Is spending US$12 billion to increase sales by 3.2% a good business strategy?

According to its website, Nestle is “the leading Nutrition, Health and Wellness Company”.

It also says, “We enhance lives with science-based nutrition and health solutions for all stages of life, helping consumers care for themselves and their families.”

Personally, I like their chocolates (I have a soft spot for dark chocolate KitKats), condensed milk and milk substitutes while our pets like their range of cat and dog foods.

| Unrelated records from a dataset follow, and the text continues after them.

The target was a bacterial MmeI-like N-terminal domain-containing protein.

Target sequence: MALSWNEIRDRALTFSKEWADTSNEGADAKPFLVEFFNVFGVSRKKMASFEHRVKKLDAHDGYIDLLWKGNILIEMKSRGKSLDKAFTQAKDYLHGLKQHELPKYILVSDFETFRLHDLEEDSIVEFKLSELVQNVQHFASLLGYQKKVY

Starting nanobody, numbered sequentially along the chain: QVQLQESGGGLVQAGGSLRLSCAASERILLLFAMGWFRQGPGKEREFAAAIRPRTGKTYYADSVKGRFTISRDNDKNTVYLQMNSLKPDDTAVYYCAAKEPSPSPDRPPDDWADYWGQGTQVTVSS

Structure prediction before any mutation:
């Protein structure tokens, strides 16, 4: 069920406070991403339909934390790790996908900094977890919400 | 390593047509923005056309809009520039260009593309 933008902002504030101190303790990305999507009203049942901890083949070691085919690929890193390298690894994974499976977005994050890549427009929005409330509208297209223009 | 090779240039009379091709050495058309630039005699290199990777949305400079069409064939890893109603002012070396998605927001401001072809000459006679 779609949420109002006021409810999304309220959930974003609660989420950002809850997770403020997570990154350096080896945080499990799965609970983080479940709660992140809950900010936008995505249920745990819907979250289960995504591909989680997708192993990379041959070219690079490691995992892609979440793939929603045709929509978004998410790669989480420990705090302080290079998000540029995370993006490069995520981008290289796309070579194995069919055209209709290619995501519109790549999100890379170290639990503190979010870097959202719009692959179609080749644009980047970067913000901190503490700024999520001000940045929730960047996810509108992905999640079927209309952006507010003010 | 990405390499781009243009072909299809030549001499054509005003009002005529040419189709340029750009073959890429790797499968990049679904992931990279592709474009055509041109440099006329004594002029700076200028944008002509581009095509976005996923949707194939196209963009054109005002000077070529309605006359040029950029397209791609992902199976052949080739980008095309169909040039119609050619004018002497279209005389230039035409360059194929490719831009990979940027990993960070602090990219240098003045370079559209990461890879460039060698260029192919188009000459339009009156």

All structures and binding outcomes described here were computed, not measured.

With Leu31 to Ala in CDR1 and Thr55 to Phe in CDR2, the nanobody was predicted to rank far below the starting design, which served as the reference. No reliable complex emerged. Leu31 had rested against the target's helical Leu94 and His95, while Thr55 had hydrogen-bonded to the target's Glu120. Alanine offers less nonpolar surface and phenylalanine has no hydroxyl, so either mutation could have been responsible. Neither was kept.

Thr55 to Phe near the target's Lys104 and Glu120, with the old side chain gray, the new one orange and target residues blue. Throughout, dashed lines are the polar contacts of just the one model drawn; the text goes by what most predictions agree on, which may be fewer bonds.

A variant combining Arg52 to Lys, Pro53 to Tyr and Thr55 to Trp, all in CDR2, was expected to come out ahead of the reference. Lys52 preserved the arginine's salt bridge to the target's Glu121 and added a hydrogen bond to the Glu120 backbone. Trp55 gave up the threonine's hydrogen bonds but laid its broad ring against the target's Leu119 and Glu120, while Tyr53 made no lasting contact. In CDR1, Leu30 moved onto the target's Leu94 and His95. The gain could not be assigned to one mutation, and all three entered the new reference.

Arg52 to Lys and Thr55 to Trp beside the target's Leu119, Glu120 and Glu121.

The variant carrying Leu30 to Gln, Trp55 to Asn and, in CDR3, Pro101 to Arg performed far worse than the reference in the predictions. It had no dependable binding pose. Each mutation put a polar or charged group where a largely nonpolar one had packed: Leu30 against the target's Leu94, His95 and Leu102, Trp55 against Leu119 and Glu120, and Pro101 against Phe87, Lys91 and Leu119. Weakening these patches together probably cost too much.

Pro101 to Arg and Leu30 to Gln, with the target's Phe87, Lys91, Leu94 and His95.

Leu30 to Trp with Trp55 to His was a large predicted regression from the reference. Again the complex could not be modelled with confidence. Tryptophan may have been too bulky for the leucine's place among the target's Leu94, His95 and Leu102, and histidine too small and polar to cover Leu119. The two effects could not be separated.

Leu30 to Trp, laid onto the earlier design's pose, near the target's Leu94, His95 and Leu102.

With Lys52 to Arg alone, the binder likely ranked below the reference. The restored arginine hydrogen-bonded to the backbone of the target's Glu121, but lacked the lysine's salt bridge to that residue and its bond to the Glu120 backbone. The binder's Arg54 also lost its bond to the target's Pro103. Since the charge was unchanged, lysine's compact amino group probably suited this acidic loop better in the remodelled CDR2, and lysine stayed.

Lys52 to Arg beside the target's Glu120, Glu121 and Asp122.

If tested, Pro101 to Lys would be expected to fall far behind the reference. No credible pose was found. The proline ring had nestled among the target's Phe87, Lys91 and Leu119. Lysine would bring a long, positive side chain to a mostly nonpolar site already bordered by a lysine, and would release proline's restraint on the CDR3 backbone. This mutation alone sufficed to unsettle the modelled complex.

I’m not sure how Carnation and Coffee Mate, or for that matter chocolates enhance my life but let’s not go there. But perhaps they should add ‘and their pets’ to the above claim.

Anyway, the Swiss icon, which is now the world’s largest packaged food group, reported sales of US$89.3 billion in 2016, up 3.2% on an organic basis. Well below the 4.2% growth in 2015 and is the fourth time Nestle has missed its “Nestle Model,” that aims for 5 – 6% growth per annum.

What’s interesting is that in the years 2011 – 2014, Nestle spent a cumulative US$12 billion on advertising. Not marketing, PR, promotions or anything else, just US$3 billion a year on advertising.

That’s a huge chunk of cash. And it’s like they need to spend that amount just to stand still because growth of 3.2% is not much better than standing still. Surely there’s a better way?